ACTIONS ALIMENTAIRES EUROPÉENNES

Les cours des actions alimentaires européennes
(-8,4 % depuis début 2008), soutenus par des rendements sur dividende corrects, ont fait un petit peu mieux que la moyenne des Bourses européennes (-9,06 % sur la même période).

Bien préparées
Si les sociétés du secteur alimentation et boissons ne s’effondrent pas, malgré la hausse de prix des produits de base qui sévit depuis 2007, c’est parce que beaucoup avaient déjà adopté une stratégie destinée à renforcer leur rentabilité, voire même à l’améliorer.

· Focus sur la valeur ajoutée
Des groupes comme Nestlé ou Danone ont compris très tôt que, pour concurrencer les produits génériques, il fallait s’en démarquer par une nette différence de qualité et mettre celle-ci en valeur. Ils ont ainsi lancé davantage de produits premium, à haute valeur ajoutée, qui mettent l’accent sur la santé et le bien-être et s’adressent à une clientèle plutôt aisée. Cette stratégie a permis de réduire le poids des matières premières dans le coût de production et aussi de ménager une plus grande marge de manœuvre pour relever les prix de vente. Pour les brasseurs néanmoins, cette stratégie premium semble moins bien fonctionner. Car si le consommateur accepte aisément de dépenser davantage pour des aliments bons pour sa santé, comme p. ex. l’Actimel de Danone, il n’en va pas de même pour le verre de bière…

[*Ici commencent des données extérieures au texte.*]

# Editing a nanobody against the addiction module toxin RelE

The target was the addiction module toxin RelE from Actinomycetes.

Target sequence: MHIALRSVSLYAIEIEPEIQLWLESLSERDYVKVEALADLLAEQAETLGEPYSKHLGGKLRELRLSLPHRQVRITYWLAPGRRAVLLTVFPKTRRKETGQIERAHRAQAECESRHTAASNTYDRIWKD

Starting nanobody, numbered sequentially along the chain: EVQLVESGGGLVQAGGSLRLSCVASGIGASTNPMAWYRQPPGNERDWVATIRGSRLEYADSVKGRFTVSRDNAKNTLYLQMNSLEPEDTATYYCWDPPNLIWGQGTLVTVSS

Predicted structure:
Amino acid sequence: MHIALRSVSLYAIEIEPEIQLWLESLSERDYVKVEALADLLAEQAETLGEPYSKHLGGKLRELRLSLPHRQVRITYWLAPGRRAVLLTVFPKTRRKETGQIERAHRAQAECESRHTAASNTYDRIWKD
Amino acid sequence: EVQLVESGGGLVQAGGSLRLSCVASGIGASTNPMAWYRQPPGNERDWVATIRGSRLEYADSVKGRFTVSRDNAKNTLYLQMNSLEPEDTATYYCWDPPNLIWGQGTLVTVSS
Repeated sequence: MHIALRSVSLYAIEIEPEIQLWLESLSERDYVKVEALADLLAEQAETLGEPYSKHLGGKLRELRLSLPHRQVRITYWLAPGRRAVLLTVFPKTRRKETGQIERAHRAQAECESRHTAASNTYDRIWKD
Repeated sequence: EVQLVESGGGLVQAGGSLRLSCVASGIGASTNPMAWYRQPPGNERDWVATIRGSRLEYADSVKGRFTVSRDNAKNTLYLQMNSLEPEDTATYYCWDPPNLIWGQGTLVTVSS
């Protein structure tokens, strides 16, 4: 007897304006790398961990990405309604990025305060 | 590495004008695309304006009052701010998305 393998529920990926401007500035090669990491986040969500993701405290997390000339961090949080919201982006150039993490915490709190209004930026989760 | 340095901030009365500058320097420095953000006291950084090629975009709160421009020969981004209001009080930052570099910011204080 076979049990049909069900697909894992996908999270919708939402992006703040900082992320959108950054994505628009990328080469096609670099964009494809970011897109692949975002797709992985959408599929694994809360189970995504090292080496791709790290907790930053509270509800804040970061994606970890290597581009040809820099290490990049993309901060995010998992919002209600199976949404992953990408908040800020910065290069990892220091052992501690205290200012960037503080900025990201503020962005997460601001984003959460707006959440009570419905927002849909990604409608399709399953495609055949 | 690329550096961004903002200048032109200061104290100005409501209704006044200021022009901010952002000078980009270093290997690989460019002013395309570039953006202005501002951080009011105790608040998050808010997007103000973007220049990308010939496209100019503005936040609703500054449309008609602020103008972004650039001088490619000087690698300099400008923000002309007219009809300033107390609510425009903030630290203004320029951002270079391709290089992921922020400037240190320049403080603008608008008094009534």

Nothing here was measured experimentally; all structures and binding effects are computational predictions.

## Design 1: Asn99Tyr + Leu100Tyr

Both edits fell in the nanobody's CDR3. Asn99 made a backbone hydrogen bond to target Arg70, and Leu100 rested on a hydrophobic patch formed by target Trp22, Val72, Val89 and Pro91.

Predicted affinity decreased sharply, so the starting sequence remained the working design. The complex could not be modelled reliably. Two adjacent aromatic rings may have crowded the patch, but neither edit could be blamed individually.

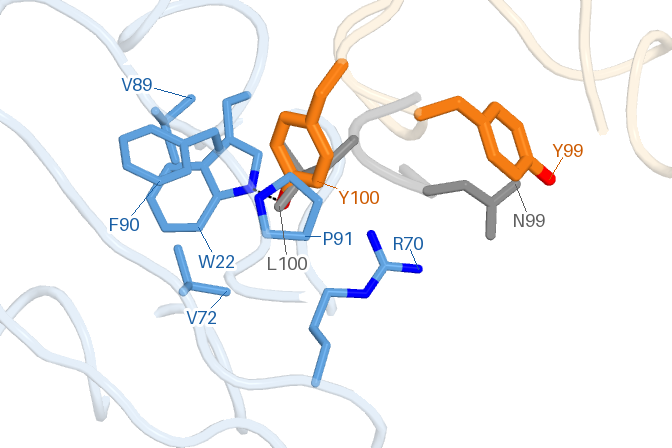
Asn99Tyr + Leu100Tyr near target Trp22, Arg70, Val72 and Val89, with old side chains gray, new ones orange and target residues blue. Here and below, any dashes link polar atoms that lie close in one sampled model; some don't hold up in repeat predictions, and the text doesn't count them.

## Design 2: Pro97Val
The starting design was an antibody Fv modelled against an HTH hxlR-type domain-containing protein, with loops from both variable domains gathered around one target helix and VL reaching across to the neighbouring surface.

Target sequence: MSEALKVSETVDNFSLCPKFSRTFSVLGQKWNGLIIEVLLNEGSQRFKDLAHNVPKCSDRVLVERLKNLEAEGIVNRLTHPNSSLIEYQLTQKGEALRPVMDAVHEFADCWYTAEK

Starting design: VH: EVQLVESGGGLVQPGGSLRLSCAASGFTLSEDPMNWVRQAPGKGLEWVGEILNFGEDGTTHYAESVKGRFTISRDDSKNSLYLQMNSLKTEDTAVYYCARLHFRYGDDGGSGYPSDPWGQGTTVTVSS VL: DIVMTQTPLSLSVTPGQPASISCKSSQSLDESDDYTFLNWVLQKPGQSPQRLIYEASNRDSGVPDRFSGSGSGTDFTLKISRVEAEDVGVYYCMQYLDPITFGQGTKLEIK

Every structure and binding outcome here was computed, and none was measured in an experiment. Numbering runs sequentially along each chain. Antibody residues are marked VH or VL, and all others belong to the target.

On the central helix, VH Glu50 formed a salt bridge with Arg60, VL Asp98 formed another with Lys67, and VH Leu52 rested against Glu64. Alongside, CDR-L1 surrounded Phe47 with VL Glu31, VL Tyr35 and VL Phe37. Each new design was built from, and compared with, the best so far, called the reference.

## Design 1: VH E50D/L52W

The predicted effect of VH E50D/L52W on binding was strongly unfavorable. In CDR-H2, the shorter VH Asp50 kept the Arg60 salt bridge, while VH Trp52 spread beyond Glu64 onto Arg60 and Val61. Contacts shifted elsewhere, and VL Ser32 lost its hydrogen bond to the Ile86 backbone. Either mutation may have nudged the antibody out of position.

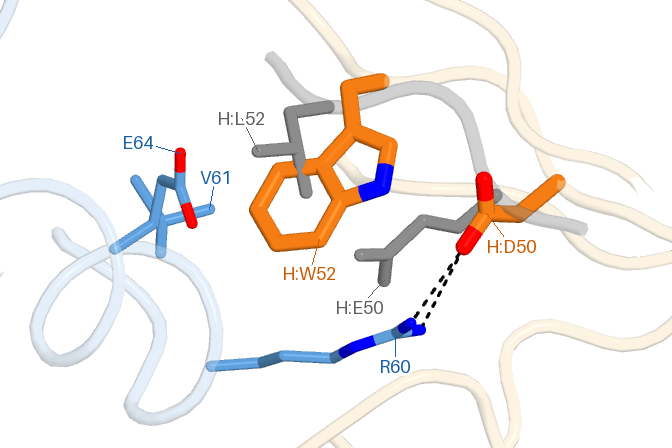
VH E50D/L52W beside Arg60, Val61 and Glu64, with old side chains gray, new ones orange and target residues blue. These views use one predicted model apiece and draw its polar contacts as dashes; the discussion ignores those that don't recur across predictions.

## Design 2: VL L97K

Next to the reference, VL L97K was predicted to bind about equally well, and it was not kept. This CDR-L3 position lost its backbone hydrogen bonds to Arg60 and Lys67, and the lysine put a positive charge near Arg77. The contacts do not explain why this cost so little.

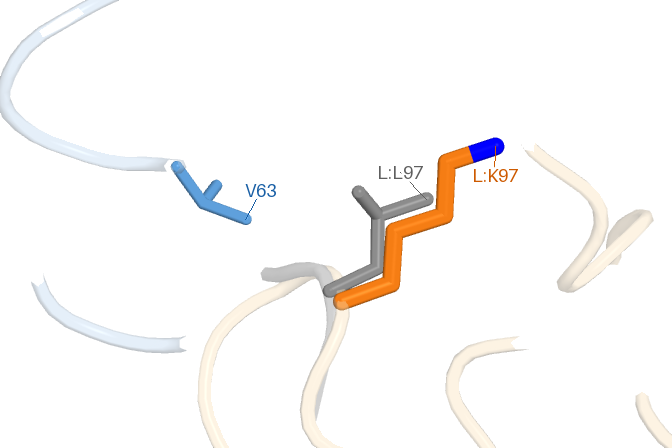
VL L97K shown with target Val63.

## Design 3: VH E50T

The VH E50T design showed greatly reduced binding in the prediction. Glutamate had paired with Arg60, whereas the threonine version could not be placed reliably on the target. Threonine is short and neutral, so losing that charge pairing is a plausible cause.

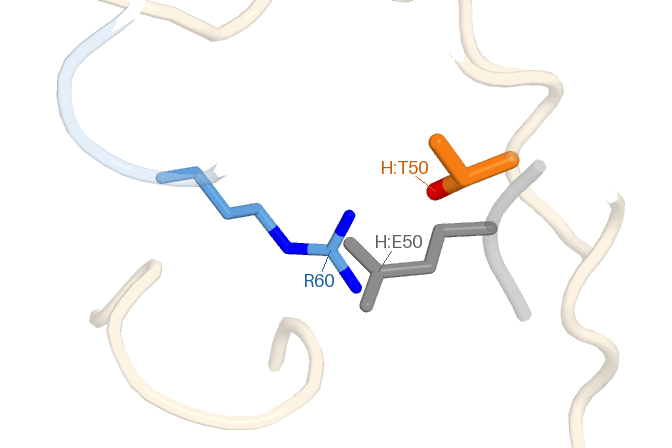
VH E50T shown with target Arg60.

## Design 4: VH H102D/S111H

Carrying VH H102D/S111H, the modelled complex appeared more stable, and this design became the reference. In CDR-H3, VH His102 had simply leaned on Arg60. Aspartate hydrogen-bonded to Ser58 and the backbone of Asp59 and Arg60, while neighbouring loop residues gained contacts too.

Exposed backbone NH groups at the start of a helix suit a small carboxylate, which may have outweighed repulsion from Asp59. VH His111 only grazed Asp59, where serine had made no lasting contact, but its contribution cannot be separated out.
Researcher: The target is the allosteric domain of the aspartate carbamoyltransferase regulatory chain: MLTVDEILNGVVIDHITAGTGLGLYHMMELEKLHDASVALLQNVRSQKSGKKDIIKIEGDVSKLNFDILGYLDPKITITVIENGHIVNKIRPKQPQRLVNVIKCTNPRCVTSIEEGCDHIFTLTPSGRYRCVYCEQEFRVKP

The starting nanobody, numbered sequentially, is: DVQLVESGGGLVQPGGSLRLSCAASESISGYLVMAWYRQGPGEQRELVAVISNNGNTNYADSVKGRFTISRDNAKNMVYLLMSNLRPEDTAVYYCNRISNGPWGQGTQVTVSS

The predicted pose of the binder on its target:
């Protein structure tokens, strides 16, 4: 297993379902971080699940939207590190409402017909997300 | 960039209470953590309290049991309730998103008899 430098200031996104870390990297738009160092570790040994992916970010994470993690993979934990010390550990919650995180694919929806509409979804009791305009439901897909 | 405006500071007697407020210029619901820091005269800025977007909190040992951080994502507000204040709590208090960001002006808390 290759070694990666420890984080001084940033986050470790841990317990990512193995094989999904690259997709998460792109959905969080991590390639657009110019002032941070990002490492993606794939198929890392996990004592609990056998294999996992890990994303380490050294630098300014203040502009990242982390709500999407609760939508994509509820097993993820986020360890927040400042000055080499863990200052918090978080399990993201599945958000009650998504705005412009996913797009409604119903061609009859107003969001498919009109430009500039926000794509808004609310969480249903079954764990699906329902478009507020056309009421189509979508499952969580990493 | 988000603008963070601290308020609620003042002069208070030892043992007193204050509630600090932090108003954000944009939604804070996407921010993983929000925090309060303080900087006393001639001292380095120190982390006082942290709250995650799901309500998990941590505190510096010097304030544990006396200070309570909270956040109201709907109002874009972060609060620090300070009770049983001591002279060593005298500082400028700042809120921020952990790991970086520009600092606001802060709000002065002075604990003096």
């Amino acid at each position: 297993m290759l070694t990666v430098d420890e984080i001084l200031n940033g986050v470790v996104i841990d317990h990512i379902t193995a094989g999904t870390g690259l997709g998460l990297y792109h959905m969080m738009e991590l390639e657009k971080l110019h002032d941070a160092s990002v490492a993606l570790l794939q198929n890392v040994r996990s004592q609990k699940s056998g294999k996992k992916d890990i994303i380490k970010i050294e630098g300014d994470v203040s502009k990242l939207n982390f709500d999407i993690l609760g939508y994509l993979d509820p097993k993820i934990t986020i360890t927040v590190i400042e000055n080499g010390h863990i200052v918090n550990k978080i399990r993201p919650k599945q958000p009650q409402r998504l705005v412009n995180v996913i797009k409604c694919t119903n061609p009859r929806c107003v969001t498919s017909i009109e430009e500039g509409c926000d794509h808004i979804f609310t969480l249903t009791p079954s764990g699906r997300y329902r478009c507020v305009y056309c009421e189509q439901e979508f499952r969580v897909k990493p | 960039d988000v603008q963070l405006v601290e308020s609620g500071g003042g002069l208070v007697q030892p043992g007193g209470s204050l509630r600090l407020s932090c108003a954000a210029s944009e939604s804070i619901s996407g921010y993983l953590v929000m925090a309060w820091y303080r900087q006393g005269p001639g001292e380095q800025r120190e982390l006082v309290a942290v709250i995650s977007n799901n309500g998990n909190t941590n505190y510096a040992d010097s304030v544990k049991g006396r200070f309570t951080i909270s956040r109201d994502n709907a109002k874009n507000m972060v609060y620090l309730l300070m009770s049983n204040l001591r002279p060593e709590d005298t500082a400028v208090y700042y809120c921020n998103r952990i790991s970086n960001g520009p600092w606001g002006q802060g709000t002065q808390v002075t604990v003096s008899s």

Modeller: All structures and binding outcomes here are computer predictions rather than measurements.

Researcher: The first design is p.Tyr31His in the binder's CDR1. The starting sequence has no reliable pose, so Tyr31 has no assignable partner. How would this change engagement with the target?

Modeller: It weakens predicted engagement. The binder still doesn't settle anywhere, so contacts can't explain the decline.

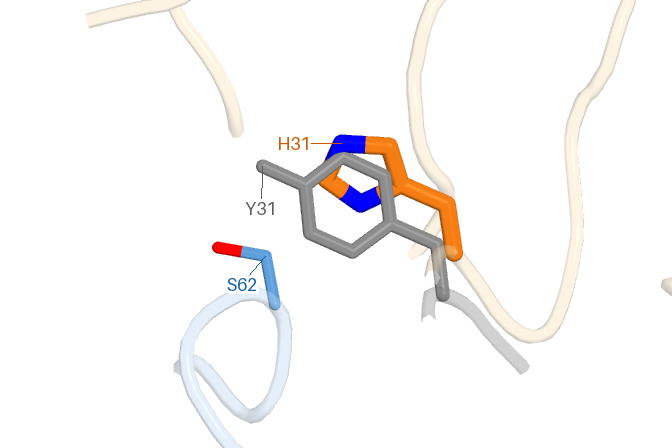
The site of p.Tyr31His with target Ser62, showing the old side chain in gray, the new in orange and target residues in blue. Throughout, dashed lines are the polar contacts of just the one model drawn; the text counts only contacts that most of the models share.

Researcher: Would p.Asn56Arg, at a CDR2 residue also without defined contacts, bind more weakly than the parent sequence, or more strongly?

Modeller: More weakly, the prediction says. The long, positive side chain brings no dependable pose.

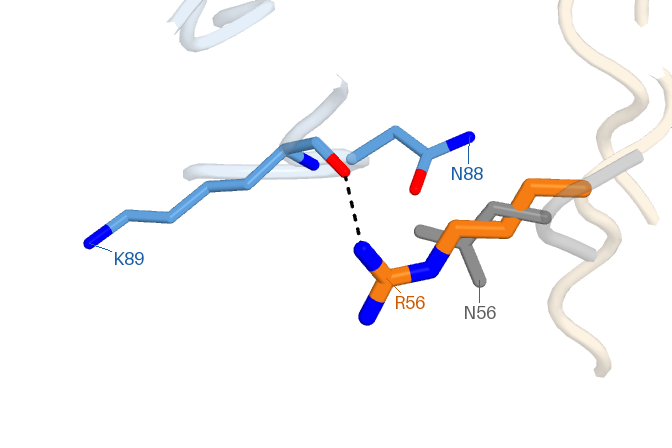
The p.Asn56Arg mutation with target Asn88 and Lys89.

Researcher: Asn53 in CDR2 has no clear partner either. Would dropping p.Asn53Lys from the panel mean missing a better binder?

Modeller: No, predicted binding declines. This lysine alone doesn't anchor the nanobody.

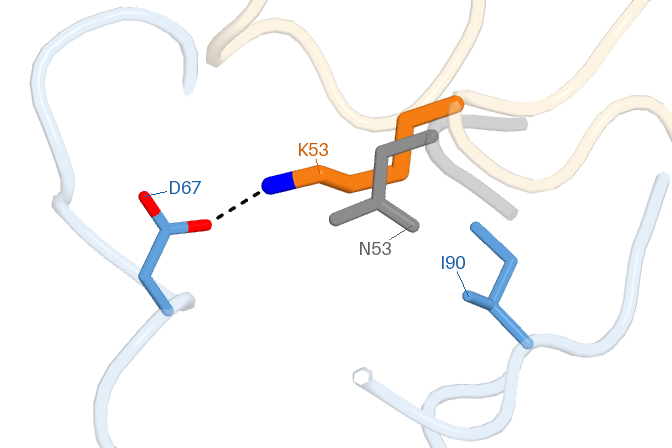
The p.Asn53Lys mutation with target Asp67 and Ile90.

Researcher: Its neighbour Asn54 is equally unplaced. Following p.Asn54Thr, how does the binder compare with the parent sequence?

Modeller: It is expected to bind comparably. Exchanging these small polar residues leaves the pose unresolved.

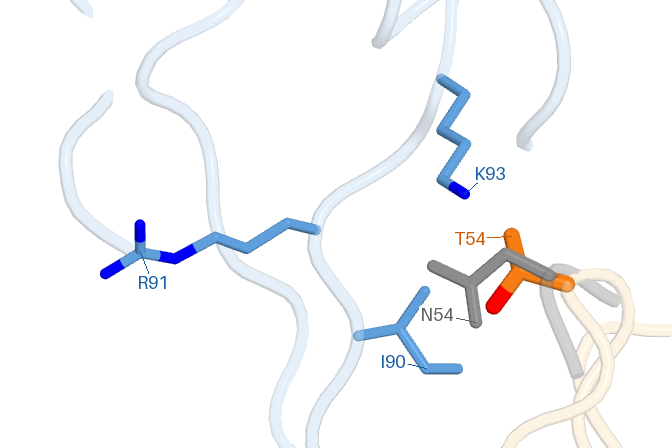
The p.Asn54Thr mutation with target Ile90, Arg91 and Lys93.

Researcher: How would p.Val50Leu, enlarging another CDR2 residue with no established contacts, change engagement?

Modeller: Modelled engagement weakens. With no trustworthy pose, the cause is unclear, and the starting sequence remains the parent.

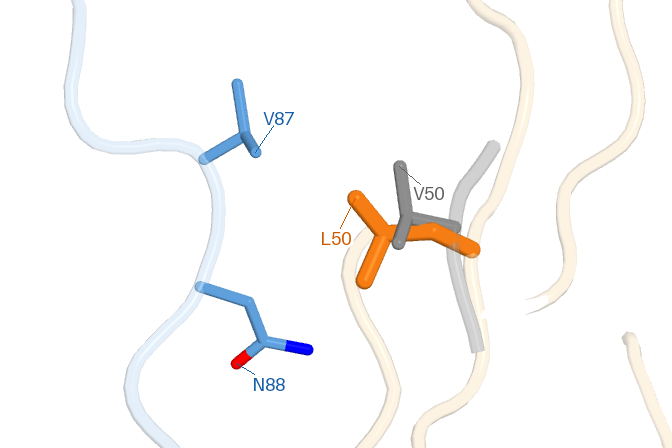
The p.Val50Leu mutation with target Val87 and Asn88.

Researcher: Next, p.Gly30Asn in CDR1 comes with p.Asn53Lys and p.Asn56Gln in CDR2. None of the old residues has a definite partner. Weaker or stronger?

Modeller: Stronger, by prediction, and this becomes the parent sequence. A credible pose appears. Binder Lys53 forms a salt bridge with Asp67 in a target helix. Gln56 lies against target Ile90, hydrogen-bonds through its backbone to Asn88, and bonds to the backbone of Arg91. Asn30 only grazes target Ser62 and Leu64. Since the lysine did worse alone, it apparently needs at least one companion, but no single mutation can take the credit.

· Expansion dans les pays émergents
Ces dernières années ou même décennies, bon nombre de sociétés du secteur ont aussi largement investi dans les pays émergents, où la croissance économique est nettement plus forte que dans les pays occidentaux. Pour certaines, ces zones génèrent déjà plus d’1/3 du chiffre d’affaires. Une stratégie particulièrement bénéfique à p.ex. Unilever et Coca-Cola. Et ce n’est qu’un début : au fur et à mesure que le pouvoir d’achat augmentera dans ces pays, le consommateur achètera de plus en plus de produits plus chers, ce qui stimulera la croissance des profits.

· Economies
Enfin la réduction des frais généraux est abordée de diverses manières. Les produits n’offrant qu’une trop maigre rentabilité sont éliminés. D’autres sont développés pour devenir des blockbusters (chiffre d’affaires annuel d’au moins 1 milliard de dollars). Et des fusions et acquisitions permettent de créer des synergies de coûts. Les spécialistes dans ce domaine sont surtout Pernod-Ricard et InBev. Ce dernier pourrait même encore lancer une offre sur son gros concurrent américain Anheuser-Bush ou sur le sud-africain SAB Miller. Certes, il a déjà démontré son savoir-faire en la matière, mais tout dépendra du prix consenti et des méthodes de financement choisies.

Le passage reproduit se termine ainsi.